__AVAILABLE DATA__.
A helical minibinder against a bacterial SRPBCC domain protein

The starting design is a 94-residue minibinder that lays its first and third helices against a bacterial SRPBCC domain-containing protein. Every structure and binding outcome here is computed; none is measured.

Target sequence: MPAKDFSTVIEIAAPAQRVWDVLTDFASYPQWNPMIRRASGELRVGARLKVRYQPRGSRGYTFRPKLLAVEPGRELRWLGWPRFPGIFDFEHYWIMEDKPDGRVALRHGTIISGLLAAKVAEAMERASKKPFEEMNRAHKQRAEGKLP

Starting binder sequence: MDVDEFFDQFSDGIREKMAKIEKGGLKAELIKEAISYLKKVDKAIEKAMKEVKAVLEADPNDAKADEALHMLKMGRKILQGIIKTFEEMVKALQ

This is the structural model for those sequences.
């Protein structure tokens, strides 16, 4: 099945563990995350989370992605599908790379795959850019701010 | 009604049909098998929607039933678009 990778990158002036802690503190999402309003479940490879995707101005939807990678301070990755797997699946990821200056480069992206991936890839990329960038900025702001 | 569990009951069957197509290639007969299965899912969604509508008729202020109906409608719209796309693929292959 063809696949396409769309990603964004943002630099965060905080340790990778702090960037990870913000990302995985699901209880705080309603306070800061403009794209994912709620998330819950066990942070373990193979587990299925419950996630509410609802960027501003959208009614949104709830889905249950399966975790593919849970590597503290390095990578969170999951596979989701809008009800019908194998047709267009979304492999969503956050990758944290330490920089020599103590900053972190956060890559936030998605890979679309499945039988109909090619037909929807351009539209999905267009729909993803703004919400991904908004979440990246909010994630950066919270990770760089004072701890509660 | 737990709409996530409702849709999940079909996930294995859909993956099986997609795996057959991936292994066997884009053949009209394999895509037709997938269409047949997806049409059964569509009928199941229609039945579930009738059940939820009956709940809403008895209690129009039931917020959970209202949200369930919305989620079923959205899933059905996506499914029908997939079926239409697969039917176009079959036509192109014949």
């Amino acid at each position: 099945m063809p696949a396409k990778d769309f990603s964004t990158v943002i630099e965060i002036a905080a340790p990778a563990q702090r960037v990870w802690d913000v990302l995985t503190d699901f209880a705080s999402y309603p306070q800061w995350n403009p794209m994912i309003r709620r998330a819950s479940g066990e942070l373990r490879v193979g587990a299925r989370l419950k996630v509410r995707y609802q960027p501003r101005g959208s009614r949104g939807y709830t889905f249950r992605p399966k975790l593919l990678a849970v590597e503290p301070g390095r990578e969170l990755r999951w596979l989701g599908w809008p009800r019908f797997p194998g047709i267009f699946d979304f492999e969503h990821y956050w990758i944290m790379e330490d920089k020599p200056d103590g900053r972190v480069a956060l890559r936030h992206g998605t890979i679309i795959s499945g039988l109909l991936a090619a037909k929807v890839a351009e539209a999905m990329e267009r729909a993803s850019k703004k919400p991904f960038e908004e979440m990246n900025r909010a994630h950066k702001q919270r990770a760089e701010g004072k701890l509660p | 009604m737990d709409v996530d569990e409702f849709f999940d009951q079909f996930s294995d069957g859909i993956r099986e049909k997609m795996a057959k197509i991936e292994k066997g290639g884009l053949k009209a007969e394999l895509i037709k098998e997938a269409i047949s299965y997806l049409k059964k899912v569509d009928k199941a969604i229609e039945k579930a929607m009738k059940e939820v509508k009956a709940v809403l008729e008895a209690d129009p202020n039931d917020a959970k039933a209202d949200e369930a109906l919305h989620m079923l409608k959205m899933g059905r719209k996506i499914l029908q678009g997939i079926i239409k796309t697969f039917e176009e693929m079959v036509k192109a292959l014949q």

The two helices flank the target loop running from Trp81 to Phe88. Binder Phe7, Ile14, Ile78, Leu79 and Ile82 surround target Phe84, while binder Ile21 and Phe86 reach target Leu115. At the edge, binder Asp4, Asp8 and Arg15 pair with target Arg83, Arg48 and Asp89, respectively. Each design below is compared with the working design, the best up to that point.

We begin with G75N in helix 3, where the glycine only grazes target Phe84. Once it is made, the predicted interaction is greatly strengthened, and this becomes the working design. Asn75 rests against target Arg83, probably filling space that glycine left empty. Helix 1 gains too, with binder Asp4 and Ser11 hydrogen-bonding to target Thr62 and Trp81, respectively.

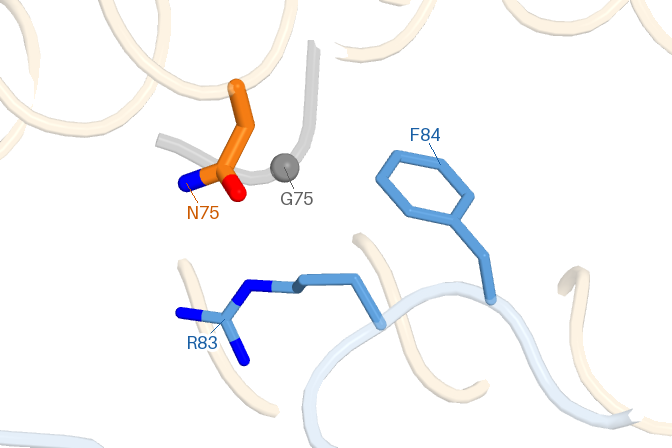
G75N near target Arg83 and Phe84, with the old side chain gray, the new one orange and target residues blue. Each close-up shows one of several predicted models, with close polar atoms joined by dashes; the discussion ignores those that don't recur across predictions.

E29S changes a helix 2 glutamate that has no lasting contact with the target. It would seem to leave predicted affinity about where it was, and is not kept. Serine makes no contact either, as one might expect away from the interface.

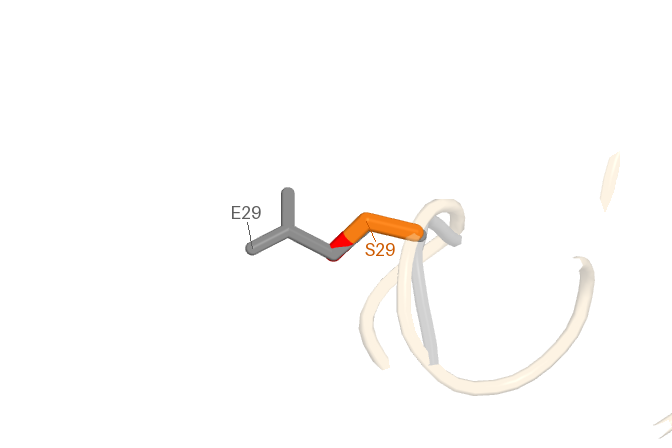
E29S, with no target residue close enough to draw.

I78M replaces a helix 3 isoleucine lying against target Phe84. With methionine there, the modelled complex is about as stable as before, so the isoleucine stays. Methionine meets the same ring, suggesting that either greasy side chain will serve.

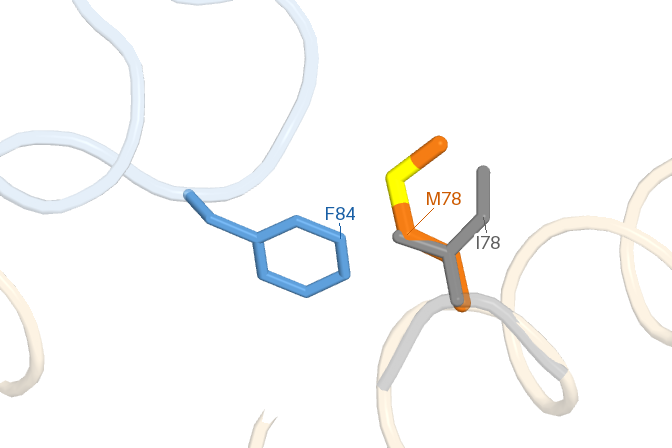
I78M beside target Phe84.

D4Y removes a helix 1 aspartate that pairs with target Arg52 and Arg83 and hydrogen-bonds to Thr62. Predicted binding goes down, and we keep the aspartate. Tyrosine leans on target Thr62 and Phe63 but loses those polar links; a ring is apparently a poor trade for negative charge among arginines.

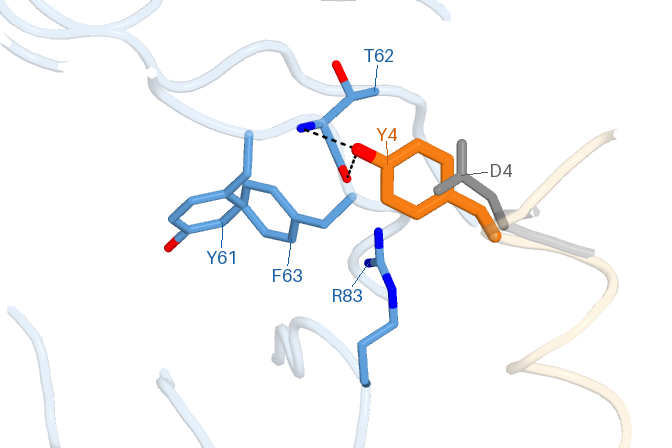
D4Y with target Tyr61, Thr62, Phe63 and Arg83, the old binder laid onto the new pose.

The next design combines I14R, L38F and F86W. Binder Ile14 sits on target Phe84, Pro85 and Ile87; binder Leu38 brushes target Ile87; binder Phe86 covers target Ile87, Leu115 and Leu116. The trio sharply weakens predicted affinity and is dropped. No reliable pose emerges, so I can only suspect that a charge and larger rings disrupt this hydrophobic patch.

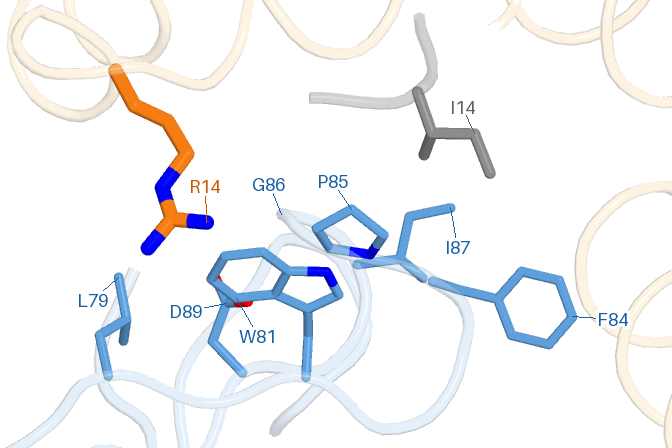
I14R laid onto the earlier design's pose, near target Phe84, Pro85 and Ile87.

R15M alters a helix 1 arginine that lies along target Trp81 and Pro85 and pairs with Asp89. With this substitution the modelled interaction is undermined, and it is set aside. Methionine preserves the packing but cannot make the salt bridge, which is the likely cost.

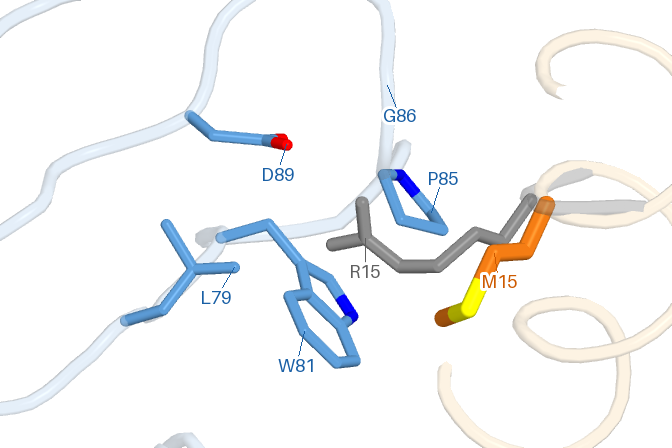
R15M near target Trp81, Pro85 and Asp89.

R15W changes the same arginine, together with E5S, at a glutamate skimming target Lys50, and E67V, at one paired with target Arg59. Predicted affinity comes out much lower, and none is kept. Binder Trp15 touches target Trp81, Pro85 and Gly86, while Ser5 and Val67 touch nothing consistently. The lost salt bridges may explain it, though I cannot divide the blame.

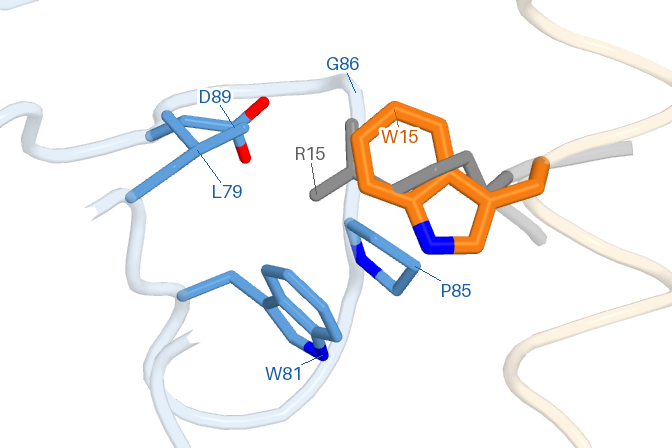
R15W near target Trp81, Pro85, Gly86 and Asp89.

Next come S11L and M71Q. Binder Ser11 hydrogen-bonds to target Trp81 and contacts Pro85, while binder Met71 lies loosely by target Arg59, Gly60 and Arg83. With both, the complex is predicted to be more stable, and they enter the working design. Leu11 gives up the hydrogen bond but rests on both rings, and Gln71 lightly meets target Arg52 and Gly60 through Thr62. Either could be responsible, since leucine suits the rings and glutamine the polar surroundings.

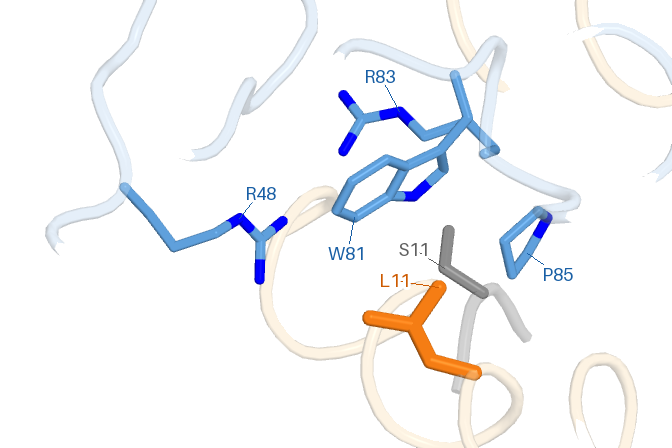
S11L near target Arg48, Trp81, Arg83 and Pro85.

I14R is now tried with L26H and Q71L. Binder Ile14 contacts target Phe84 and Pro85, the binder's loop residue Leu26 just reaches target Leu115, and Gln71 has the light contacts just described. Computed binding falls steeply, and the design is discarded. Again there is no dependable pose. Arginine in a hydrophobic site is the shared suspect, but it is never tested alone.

__WHAT TO DO__. List each line in the listing that contains the string "bacterial".

__COMPLETED TASK__.
A helical minibinder against a bacterial SRPBCC domain protein
The starting design is a 94-residue minibinder that lays its first and third helices against a bacterial SRPBCC domain-containing protein. Every structure and binding outcome here is computed; none is measured.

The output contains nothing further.